Extracted records

·····

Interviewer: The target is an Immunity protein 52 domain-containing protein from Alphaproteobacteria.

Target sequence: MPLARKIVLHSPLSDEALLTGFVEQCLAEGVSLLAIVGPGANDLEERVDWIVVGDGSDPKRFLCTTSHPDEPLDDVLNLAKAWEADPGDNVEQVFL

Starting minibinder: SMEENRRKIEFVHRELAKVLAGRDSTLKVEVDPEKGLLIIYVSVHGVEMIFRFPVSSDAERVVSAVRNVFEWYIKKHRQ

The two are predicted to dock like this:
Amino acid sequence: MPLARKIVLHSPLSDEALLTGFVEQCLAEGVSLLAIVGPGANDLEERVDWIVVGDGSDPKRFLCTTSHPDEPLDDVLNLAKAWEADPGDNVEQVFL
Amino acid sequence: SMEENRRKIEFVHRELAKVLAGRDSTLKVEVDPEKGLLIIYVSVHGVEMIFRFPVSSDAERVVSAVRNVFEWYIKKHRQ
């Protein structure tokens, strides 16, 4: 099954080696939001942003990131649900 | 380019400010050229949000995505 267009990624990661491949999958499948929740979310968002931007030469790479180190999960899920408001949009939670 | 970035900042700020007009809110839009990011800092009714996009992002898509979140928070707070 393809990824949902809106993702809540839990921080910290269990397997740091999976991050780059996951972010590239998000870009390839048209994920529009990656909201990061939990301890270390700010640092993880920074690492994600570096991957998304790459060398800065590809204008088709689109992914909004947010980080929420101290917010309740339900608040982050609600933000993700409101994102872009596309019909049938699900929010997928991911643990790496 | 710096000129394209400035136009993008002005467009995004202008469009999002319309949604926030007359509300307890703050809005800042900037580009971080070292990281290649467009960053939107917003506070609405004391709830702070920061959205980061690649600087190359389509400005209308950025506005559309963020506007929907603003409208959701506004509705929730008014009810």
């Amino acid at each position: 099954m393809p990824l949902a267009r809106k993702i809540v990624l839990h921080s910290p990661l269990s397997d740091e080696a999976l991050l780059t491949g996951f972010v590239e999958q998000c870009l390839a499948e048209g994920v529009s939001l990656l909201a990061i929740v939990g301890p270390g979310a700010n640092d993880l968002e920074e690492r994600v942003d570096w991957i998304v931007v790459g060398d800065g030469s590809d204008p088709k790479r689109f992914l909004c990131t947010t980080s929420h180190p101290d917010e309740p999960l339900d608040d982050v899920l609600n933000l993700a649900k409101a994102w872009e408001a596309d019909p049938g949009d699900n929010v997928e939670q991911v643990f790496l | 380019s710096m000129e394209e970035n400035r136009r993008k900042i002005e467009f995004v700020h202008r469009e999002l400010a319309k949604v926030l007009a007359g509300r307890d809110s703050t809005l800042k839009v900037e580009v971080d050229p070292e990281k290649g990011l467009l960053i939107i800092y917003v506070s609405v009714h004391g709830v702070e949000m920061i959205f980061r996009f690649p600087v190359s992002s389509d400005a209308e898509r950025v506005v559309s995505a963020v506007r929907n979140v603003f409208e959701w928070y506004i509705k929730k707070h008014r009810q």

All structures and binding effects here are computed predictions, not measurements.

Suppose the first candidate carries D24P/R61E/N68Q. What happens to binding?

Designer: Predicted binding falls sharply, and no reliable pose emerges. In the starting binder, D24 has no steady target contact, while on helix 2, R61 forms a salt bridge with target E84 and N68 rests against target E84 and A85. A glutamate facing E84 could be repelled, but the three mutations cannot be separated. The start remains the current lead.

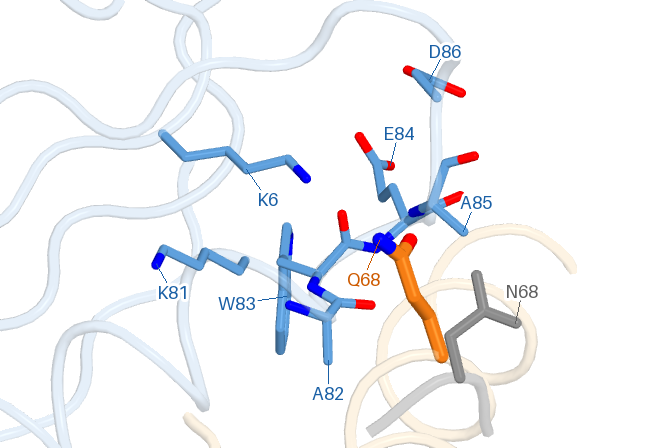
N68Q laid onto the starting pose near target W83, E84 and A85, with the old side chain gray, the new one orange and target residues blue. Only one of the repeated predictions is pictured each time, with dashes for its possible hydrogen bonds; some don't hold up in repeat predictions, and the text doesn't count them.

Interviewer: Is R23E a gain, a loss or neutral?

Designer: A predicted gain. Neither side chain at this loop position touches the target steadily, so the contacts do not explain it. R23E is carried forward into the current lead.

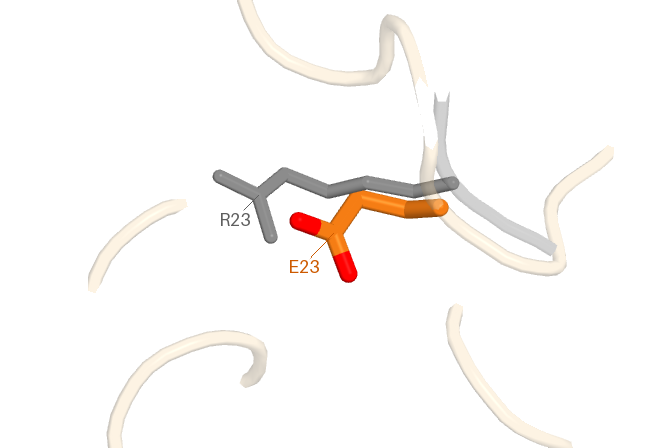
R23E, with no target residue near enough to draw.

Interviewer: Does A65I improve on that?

·····

- Exercise instructions -
Reproduce all entries above exactly, minus the images.

- Answer to this task -
Interviewer: The target is an Immunity protein 52 domain-containing protein from Alphaproteobacteria.

Target sequence: MPLARKIVLHSPLSDEALLTGFVEQCLAEGVSLLAIVGPGANDLEERVDWIVVGDGSDPKRFLCTTSHPDEPLDDVLNLAKAWEADPGDNVEQVFL

Starting minibinder: SMEENRRKIEFVHRELAKVLAGRDSTLKVEVDPEKGLLIIYVSVHGVEMIFRFPVSSDAERVVSAVRNVFEWYIKKHRQ

The two are predicted to dock like this:
Amino acid sequence: MPLARKIVLHSPLSDEALLTGFVEQCLAEGVSLLAIVGPGANDLEERVDWIVVGDGSDPKRFLCTTSHPDEPLDDVLNLAKAWEADPGDNVEQVFL
Amino acid sequence: SMEENRRKIEFVHRELAKVLAGRDSTLKVEVDPEKGLLIIYVSVHGVEMIFRFPVSSDAERVVSAVRNVFEWYIKKHRQ
């Protein structure tokens, strides 16, 4: 099954080696939001942003990131649900 | 380019400010050229949000995505 267009990624990661491949999958499948929740979310968002931007030469790479180190999960899920408001949009939670 | 970035900042700020007009809110839009990011800092009714996009992002898509979140928070707070 393809990824949902809106993702809540839990921080910290269990397997740091999976991050780059996951972010590239998000870009390839048209994920529009990656909201990061939990301890270390700010640092993880920074690492994600570096991957998304790459060398800065590809204008088709689109992914909004947010980080929420101290917010309740339900608040982050609600933000993700409101994102872009596309019909049938699900929010997928991911643990790496 | 710096000129394209400035136009993008002005467009995004202008469009999002319309949604926030007359509300307890703050809005800042900037580009971080070292990281290649467009960053939107917003506070609405004391709830702070920061959205980061690649600087190359389509400005209308950025506005559309963020506007929907603003409208959701506004509705929730008014009810």
């Amino acid at each position: 099954m393809p990824l949902a267009r809106k993702i809540v990624l839990h921080s910290p990661l269990s397997d740091e080696a999976l991050l780059t491949g996951f972010v590239e999958q998000c870009l390839a499948e048209g994920v529009s939001l990656l909201a990061i929740v939990g301890p270390g979310a700010n640092d993880l968002e920074e690492r994600v942003d570096w991957i998304v931007v790459g060398d800065g030469s590809d204008p088709k790479r689109f992914l909004c990131t947010t980080s929420h180190p101290d917010e309740p999960l339900d608040d982050v899920l609600n933000l993700a649900k409101a994102w872009e408001a596309d019909p049938g949009d699900n929010v997928e939670q991911v643990f790496l | 380019s710096m000129e394209e970035n400035r136009r993008k900042i002005e467009f995004v700020h202008r469009e999002l400010a319309k949604v926030l007009a007359g509300r307890d809110s703050t809005l800042k839009v900037e580009v971080d050229p070292e990281k290649g990011l467009l960053i939107i800092y917003v506070s609405v009714h004391g709830v702070e949000m920061i959205f980061r996009f690649p600087v190359s992002s389509d400005a209308e898509r950025v506005v559309s995505a963020v506007r929907n979140v603003f409208e959701w928070y506004i509705k929730k707070h008014r009810q």

All structures and binding effects here are computed predictions, not measurements.

Suppose the first candidate carries D24P/R61E/N68Q. What happens to binding?

Designer: Predicted binding falls sharply, and no reliable pose emerges. In the starting binder, D24 has no steady target contact, while on helix 2, R61 forms a salt bridge with target E84 and N68 rests against target E84 and A85. A glutamate facing E84 could be repelled, but the three mutations cannot be separated. The start remains the current lead.

N68Q laid onto the starting pose near target W83, E84 and A85, with the old side chain gray, the new one orange and target residues blue. Only one of the repeated predictions is pictured each time, with dashes for its possible hydrogen bonds; some don't hold up in repeat predictions, and the text doesn't count them.

Interviewer: Is R23E a gain, a loss or neutral?

Designer: A predicted gain. Neither side chain at this loop position touches the target steadily, so the contacts do not explain it. R23E is carried forward into the current lead.

R23E, with no target residue near enough to draw.

Interviewer: Does A65I improve on that?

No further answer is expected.